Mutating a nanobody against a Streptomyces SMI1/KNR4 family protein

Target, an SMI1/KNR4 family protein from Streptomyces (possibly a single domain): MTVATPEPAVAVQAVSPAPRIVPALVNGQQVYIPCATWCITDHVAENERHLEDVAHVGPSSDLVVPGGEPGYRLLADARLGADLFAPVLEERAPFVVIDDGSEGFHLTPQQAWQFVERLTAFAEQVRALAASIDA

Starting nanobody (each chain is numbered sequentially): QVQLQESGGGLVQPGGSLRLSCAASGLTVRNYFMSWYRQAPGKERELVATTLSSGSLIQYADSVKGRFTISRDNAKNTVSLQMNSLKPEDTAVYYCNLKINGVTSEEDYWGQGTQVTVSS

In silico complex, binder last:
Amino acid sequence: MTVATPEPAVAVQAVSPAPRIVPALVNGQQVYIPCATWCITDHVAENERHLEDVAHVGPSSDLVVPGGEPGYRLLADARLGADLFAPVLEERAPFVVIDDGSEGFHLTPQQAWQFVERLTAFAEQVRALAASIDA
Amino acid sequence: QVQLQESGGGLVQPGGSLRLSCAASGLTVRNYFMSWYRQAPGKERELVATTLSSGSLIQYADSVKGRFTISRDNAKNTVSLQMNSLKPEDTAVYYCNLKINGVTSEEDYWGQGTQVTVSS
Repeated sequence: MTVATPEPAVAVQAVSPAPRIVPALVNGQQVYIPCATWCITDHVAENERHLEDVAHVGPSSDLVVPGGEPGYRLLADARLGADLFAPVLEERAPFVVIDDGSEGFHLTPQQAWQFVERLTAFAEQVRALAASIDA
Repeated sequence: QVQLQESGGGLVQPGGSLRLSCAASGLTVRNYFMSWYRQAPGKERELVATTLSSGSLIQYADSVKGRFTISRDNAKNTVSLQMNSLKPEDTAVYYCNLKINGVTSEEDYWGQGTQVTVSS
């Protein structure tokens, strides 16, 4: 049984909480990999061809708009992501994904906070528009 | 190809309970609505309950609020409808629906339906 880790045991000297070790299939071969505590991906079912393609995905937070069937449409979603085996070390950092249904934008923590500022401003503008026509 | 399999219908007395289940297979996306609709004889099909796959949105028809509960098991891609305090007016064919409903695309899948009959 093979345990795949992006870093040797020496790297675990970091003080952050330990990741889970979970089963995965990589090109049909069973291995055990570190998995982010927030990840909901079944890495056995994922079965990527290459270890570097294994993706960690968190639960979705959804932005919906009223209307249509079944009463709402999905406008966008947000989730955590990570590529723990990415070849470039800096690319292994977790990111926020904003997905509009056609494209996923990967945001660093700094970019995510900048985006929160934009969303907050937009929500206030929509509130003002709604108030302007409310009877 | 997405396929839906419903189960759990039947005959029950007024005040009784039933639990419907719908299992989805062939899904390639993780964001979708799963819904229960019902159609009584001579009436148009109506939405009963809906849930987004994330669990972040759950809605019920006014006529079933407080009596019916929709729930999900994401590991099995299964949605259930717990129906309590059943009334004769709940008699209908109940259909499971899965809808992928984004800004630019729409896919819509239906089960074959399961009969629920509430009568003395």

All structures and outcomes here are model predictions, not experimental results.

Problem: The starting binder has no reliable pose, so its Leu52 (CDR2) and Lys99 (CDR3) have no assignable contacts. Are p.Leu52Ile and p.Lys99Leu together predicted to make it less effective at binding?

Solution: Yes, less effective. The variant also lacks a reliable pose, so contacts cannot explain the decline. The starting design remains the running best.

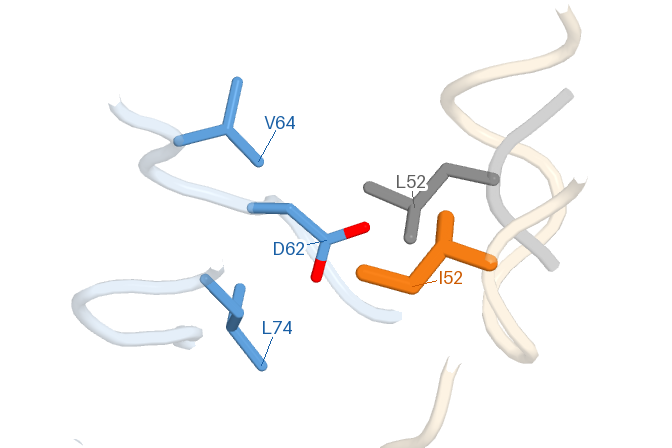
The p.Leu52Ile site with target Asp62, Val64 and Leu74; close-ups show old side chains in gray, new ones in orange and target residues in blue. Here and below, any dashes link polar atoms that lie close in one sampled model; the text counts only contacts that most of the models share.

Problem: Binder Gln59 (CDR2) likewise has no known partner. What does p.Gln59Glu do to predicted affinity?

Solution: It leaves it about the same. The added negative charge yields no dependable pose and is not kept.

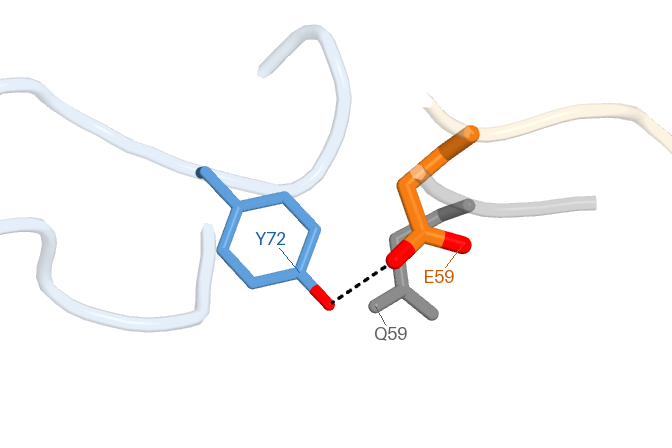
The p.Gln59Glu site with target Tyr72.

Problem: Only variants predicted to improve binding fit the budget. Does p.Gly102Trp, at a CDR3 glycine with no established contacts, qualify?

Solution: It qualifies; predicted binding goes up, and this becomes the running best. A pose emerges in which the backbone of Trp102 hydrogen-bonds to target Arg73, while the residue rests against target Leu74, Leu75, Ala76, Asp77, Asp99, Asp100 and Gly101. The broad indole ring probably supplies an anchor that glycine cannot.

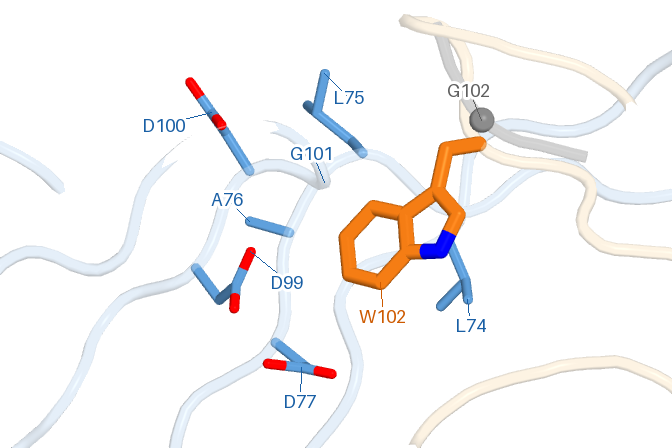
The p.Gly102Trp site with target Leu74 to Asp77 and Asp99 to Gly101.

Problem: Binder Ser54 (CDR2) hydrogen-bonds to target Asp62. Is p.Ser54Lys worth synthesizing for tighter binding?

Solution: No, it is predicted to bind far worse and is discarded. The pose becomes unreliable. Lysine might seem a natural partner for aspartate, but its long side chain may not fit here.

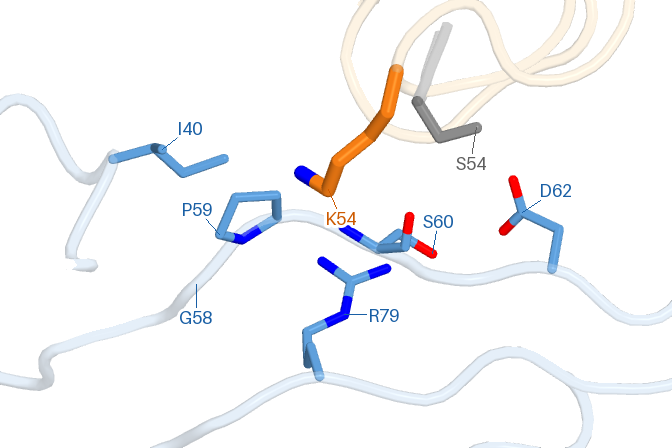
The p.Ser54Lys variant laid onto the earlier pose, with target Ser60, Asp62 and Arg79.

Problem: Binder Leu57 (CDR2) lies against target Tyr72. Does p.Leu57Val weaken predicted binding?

☆ ☆ ☆ ☆ ☆ ☆ ☆

* WHAT IS BEING ASKED *
A clean copy is needed of the lines in the listing above from the one with "The p.Leu52Ile site" through the one with "Solution: It qualifies;", exact in every word and free of pictures.

* SOLUTION TO THE EXERCISE *
The p.Leu52Ile site with target Asp62, Val64 and Leu74; close-ups show old side chains in gray, new ones in orange and target residues in blue. Here and below, any dashes link polar atoms that lie close in one sampled model; the text counts only contacts that most of the models share.

Problem: Binder Gln59 (CDR2) likewise has no known partner. What does p.Gln59Glu do to predicted affinity?

Solution: It leaves it about the same. The added negative charge yields no dependable pose and is not kept.

The p.Gln59Glu site with target Tyr72.

Problem: Only variants predicted to improve binding fit the budget. Does p.Gly102Trp, at a CDR3 glycine with no established contacts, qualify?

Solution: It qualifies; predicted binding goes up, and this becomes the running best. A pose emerges in which the backbone of Trp102 hydrogen-bonds to target Arg73, while the residue rests against target Leu74, Leu75, Ala76, Asp77, Asp99, Asp100 and Gly101. The broad indole ring probably supplies an anchor that glycine cannot.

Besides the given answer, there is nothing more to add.